Thousands of dollars later, the result was basically the same, but that allowed us to go to the FDA and get approval. Then we were able to do this trial, and in the trial we treated 12 patients who had leukemia. They were getting two cord bloods as standard of care, and we basically repeated the mouse experiment in the human by treating one of the cord bloods with the prostaglandin. What we saw was in 10 out of 12, the treated cord was the one that engrafted, and also the treated cord had early engraftment with neutrophils—early recovery, I should say, with neutrophils and platelets about four and a half days earlier.

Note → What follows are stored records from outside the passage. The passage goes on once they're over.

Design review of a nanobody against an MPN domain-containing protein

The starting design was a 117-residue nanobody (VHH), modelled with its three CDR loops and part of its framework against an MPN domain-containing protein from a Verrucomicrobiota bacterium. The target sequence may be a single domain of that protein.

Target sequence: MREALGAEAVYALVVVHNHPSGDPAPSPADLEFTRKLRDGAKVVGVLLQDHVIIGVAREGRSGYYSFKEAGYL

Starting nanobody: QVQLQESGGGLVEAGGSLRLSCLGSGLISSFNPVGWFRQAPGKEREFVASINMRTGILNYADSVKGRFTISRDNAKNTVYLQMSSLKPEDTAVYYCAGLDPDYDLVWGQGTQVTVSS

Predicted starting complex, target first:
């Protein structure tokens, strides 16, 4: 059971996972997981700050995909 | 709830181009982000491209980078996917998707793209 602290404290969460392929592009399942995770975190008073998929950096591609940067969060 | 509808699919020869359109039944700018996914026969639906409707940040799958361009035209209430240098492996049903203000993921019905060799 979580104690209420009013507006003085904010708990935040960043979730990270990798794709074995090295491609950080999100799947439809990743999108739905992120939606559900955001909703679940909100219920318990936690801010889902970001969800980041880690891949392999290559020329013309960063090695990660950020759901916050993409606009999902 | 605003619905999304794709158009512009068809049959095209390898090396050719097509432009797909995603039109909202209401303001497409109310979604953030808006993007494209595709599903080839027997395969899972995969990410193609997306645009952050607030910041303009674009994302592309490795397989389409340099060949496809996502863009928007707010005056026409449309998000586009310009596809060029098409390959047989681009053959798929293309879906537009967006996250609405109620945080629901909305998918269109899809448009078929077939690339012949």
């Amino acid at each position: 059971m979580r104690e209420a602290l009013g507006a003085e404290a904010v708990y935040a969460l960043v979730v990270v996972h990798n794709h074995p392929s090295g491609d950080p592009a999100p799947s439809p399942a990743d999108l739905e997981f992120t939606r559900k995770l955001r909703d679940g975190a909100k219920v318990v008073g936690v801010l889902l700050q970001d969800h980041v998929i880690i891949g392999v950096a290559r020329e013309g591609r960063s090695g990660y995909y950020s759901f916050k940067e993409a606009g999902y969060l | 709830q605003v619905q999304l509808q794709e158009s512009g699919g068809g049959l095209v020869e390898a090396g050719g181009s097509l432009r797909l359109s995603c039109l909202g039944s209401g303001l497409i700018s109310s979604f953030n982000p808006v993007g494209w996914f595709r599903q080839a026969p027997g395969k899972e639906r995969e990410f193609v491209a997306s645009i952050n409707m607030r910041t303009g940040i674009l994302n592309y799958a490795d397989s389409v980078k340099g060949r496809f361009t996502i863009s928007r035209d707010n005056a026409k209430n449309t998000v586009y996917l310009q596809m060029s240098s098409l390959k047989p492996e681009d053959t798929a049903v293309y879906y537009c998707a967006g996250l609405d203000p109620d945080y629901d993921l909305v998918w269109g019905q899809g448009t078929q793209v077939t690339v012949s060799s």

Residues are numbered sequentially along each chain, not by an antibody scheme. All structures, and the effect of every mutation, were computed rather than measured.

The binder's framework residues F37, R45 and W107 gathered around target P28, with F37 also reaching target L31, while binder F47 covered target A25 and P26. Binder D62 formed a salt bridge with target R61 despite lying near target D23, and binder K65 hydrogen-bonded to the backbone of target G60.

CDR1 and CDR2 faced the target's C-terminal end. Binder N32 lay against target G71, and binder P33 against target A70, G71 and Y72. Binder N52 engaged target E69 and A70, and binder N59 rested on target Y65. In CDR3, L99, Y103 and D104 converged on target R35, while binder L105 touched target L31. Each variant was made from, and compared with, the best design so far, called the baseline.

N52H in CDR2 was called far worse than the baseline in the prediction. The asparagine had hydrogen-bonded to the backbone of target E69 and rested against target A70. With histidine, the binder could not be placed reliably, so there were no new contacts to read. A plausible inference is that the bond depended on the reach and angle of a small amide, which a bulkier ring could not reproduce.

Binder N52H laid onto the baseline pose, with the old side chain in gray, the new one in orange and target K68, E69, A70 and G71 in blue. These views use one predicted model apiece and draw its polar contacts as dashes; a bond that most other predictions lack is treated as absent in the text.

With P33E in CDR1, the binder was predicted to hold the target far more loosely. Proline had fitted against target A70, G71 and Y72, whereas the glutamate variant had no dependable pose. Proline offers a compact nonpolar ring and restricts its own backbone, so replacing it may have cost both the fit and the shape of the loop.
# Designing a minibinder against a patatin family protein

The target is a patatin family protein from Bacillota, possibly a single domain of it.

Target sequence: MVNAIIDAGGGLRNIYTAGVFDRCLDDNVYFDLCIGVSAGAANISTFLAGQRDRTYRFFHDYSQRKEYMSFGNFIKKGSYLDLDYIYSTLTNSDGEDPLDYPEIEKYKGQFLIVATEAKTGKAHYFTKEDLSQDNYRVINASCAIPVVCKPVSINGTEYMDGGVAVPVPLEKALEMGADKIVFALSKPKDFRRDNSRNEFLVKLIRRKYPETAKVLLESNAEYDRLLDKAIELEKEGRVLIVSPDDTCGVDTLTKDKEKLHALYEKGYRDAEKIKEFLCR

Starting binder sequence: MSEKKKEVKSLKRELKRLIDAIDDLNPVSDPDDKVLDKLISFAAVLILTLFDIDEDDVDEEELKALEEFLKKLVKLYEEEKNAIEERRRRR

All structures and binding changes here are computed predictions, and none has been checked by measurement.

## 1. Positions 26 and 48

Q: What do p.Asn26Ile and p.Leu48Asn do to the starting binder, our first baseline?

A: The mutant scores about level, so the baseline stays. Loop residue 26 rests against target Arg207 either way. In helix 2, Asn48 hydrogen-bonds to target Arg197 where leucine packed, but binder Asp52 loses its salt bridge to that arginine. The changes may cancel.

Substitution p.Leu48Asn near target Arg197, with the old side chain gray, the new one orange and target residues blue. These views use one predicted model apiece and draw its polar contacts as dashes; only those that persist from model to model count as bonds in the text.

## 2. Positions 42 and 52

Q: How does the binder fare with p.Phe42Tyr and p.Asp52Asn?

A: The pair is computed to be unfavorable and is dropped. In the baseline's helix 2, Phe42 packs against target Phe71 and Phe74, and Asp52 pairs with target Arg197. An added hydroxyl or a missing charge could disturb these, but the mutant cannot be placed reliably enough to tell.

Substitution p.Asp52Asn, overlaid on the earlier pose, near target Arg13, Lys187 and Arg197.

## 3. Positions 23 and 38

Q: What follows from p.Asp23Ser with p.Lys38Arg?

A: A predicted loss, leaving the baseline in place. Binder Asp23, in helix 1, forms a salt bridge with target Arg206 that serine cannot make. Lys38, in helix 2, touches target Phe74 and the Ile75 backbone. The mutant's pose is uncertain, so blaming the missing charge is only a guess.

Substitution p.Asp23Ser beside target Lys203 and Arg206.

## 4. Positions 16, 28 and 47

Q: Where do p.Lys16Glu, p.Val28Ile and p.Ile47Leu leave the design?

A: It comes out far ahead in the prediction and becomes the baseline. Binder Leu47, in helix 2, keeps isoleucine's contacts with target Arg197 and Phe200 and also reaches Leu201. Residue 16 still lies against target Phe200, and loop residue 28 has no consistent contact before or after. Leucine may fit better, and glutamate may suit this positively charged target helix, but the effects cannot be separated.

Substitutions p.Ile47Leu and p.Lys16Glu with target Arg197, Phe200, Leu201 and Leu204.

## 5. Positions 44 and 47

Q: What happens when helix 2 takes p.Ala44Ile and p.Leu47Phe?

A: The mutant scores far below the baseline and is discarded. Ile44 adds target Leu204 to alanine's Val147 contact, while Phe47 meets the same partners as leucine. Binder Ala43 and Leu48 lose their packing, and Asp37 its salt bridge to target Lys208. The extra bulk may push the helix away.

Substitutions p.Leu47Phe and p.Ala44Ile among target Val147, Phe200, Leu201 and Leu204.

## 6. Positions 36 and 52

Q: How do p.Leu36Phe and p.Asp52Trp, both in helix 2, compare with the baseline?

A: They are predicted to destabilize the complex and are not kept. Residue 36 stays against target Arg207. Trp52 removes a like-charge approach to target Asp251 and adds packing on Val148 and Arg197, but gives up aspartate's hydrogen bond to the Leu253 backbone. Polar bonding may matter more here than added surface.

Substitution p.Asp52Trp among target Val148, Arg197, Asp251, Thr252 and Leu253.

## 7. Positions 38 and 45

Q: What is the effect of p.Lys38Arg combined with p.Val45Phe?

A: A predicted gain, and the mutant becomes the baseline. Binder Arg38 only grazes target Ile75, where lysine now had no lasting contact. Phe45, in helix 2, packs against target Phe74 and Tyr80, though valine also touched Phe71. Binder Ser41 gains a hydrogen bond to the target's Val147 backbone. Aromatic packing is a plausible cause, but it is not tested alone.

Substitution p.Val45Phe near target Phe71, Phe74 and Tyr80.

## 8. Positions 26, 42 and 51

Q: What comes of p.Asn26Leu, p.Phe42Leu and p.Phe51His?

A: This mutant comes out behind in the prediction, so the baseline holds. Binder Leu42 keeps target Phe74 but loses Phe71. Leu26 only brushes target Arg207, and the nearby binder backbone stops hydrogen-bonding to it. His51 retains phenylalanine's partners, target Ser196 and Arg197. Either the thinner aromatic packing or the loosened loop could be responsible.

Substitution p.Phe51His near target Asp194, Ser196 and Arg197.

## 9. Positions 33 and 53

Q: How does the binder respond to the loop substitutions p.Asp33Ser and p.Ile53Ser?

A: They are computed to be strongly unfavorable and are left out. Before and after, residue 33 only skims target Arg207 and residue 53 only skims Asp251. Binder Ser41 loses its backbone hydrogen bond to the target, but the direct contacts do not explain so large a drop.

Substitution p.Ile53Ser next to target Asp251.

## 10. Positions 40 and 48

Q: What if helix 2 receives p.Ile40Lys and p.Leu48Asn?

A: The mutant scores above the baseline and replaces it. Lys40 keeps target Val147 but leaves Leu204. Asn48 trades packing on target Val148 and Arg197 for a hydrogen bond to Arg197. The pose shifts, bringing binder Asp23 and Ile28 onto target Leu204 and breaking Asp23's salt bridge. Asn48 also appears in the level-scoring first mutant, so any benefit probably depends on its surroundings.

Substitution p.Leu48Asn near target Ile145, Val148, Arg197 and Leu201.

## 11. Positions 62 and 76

That’s been really great. We published that in the journal Blood, and then we went on to do a phase II clinical trial. I should say that I started a company as result of this, called Fate Therapeutics, and they’re actually running the phase II trial. I don’t have as much to do with it as I did at the initiation of the first trial. But it is to treat six patients and see how it works. So it is an interesting time, going to phase II trials now for pediatric patients, for inborn errors of metabolism. There are actually three trials that are going on.